Published date05 July 2021
Subject MatterEmployment and HR, Litigation, Mediation & Arbitration, Unfair/ Wrongful Dismissal, Employment Litigation/ Tribunals, Trials & Appeals & Compensation
Law FirmSKRINE
AuthorMs Selvamalar Alagaratnam and Adam Thye Yong Wei
A domestic inquiry ("DI") is an internal hearing conducted by the employer to provide an employee an opportunity to provide an explanation for misconduct alleged against the employee, before making a finding of guilt or otherwise. It is essentially a fact-finding exercise where there will be a prosecuting officer (usually a representative of the employer) and the accused employee, both of whom may call witnesses or produce documents before a panel or a single person who will decide whether the accused employee is guilty of the alleged misconduct.

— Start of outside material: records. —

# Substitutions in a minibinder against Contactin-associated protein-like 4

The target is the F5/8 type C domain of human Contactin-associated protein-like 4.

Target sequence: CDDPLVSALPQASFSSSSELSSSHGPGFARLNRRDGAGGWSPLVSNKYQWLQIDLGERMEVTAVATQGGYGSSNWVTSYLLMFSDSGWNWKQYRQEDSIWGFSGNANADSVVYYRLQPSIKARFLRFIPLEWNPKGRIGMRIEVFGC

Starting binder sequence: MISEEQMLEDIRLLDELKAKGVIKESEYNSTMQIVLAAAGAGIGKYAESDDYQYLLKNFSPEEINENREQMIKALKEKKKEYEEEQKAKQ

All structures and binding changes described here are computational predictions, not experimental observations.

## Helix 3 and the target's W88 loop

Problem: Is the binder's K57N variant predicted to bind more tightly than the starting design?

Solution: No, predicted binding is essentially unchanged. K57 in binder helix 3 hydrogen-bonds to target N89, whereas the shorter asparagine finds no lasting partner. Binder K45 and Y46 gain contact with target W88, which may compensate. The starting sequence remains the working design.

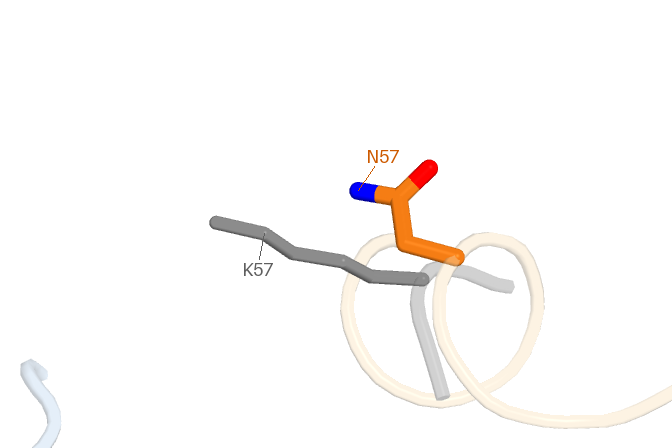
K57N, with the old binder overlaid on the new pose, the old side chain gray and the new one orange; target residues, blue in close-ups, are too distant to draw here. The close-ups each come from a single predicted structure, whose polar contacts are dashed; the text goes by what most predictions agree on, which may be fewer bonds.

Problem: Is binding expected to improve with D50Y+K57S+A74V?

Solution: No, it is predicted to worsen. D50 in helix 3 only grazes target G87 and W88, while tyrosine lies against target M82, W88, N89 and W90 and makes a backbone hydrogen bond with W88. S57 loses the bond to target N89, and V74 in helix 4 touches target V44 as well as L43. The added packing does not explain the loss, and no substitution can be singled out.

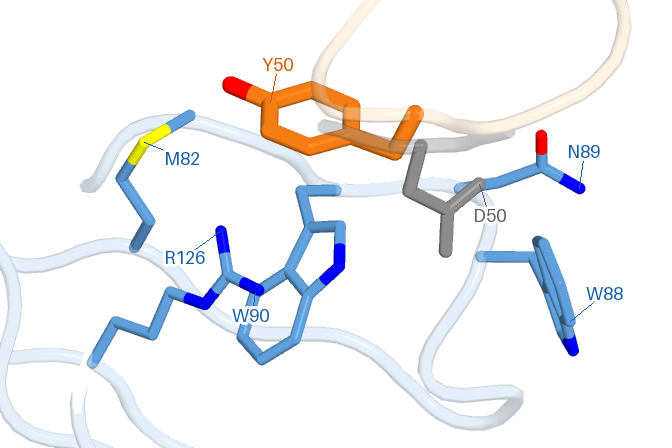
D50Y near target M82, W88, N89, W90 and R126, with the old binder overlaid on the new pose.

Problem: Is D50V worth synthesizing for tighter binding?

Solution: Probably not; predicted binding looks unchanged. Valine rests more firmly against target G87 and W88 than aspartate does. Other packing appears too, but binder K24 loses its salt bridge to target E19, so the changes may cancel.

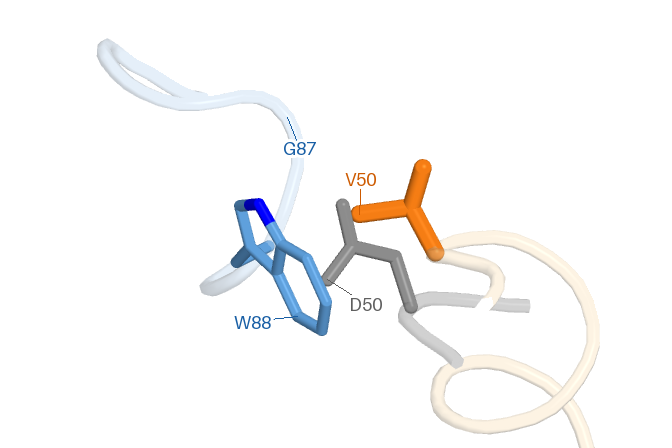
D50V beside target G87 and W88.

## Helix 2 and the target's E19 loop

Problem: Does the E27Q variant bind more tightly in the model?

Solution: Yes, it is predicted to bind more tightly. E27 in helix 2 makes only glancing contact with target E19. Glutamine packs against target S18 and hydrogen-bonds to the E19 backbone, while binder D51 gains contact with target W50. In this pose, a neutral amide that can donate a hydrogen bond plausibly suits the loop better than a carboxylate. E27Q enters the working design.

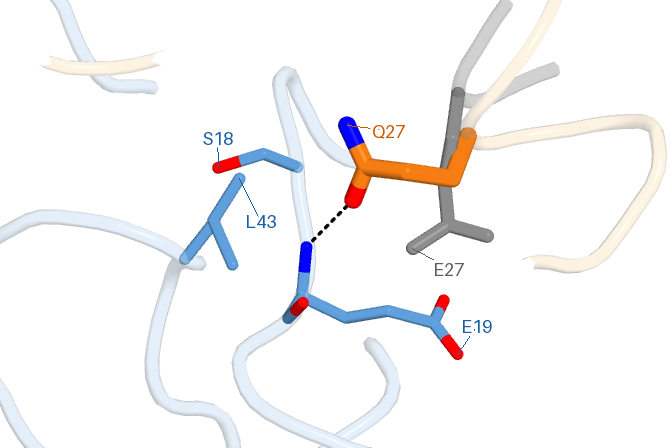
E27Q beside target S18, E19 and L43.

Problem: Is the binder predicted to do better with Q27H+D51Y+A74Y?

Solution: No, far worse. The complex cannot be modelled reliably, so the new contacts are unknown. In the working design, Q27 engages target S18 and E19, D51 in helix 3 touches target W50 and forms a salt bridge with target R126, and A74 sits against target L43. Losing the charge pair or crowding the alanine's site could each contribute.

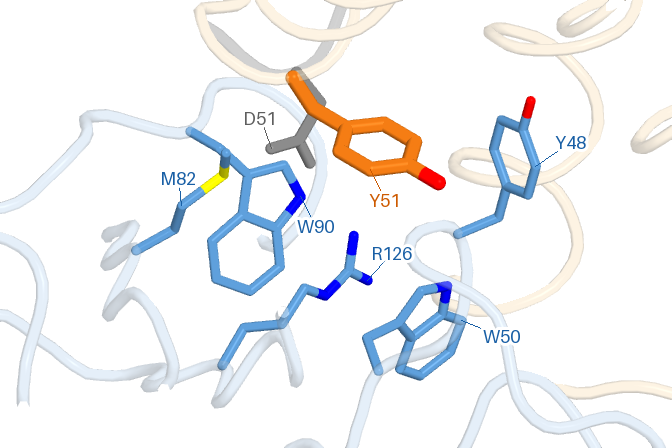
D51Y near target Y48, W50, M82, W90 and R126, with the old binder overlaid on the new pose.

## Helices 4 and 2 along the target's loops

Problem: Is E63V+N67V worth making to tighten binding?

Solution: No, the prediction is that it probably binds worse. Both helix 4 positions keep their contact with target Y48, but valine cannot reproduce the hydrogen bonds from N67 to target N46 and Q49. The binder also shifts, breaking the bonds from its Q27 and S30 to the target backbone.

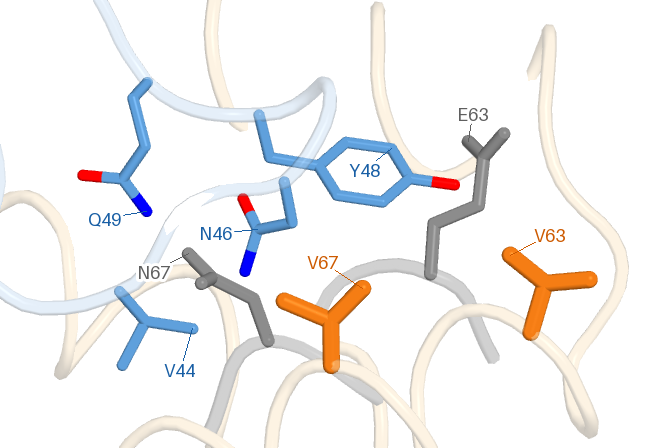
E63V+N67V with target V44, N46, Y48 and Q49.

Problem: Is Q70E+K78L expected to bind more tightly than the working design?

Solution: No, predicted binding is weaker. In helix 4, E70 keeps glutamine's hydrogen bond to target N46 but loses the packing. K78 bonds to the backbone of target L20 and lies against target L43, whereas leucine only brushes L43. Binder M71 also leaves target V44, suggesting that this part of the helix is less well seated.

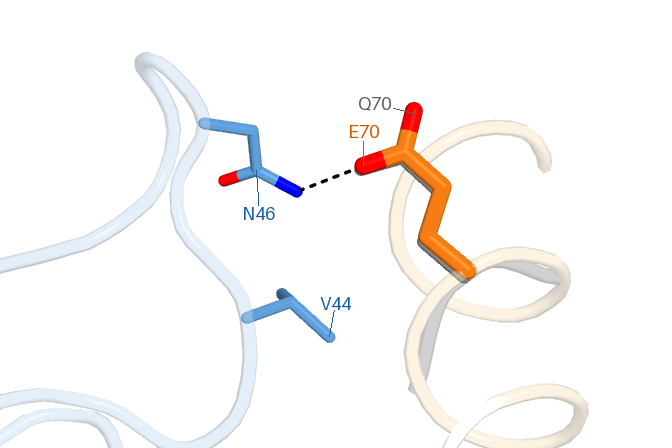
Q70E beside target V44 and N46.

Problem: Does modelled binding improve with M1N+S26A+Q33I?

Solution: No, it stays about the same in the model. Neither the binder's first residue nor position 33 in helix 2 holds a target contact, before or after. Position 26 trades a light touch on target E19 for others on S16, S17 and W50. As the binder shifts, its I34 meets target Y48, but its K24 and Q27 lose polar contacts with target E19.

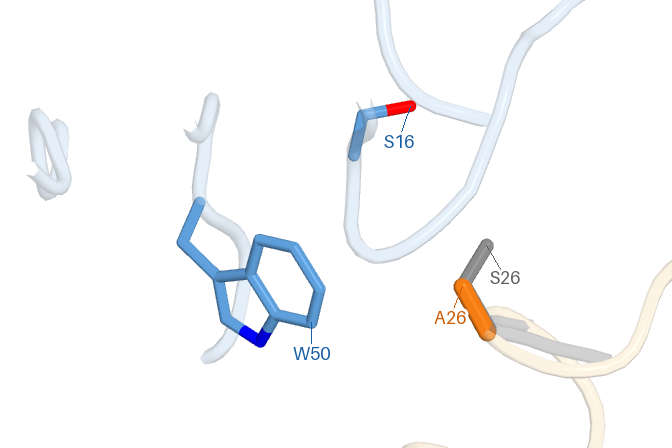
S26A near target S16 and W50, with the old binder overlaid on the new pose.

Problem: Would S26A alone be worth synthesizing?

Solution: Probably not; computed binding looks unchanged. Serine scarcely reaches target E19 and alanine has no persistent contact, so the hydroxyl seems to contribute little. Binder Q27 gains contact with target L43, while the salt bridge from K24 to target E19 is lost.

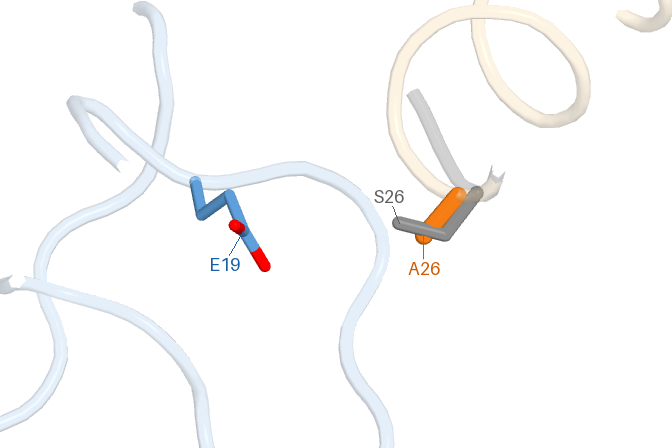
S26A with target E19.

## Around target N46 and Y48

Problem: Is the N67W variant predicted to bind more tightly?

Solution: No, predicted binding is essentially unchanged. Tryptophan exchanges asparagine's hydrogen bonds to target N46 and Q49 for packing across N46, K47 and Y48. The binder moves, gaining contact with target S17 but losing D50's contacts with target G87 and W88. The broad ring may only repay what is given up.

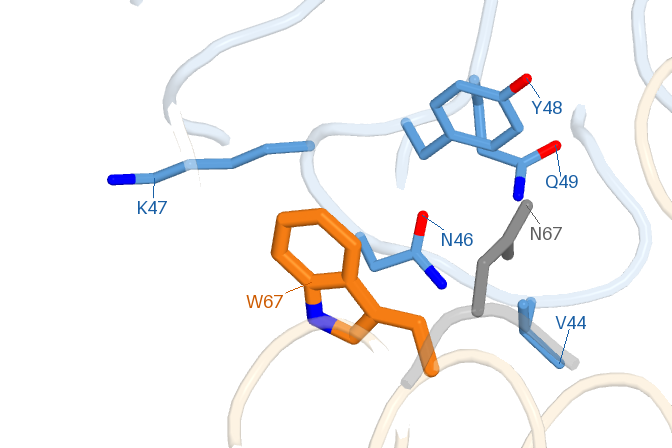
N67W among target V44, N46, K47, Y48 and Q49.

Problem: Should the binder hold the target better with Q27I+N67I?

The jurisprudence on the requirement (or otherwise) of holding a DI prior to the dismissal of an employee and on how the Industrial Court should approach the matter if a DI is held, has wound a long path in the past two decades. Some principles in relation to DI that were established over the years may be summarised as follows -
  1. The failure of an employer to hold a DI before dismissing its employee is not fatal as the omission is "curable" by the inquiry that the Industrial Court is statutorily required to perform. The Industrial Court is duty bound to determine on the merits, firstly, whether the misconduct complained of by the employer has been established, and secondly, whether the proven misconduct constitutes just cause or excuse for the dismissal (See Wong Yuen Hock v Syarikat Hong Leong Assurance Sdn Bhd (and Another Appeal) [1995] 3 CLJ 344; and Milan Auto Sdn Bhd v Wong Seh Yen [1995] 4 CLJ 449);
  1. The fact that an employer has conducted a DI which forms the basis for dismissing the employee is an entirely irrelevant consideration to the issue as to whether the employee had been dismissed with just cause or excuse. The findings of a DI are not binding as the matter is to be heard afresh by the Industrial Court. However, the Industrial Court may take into account the fact that a DI had been held when determining whether the employee was justly dismissed (See: Hong Leong Equipment Sdn Bhd v Liew Fook Chuan (and Another Appeal) [1996] 1 MLJ 481);
  1. If the Industrial Court finds that a valid DI had been held, it will then confine itself only to determining whether or not there was a prima facie case of misconduct justifying dismissal (See: Bumiputra Commerce Bank Bhd v Mahkamah Perusahaan Malaysia & Anor [2004] 7 CLJ 77; Multimedia Development Corporation Sdn Bhd v Clarence Augustine Tee Teck Huo [2018] 5 CLJ 570) and
  1. The Industrial Court would commit an error of law if it accepts or disregards the DI findings/notes produced in evidence when arriving at its conclusion on whether the dismissal was with just cause or excuse, without first determining whether the DI was validly held, and whether the DI notes were an accurate reflection of the evidence of witnesses (See: Bumiputra Commerce Bank (supra) and Multimedia Development Corporation (supra)).
LATEST DEVELOPMENT

Recently, the Court of Appeal in Lini Feinita binti Muhammad Feisol v Indah Water Konsortium Sdn Bhd [2021] 3 AMR 375, considered the question as to whether the Industrial Court is duty bound to consider the findings made by the DI panel when deciding whether the employee's dismissal was with just cause or excuse.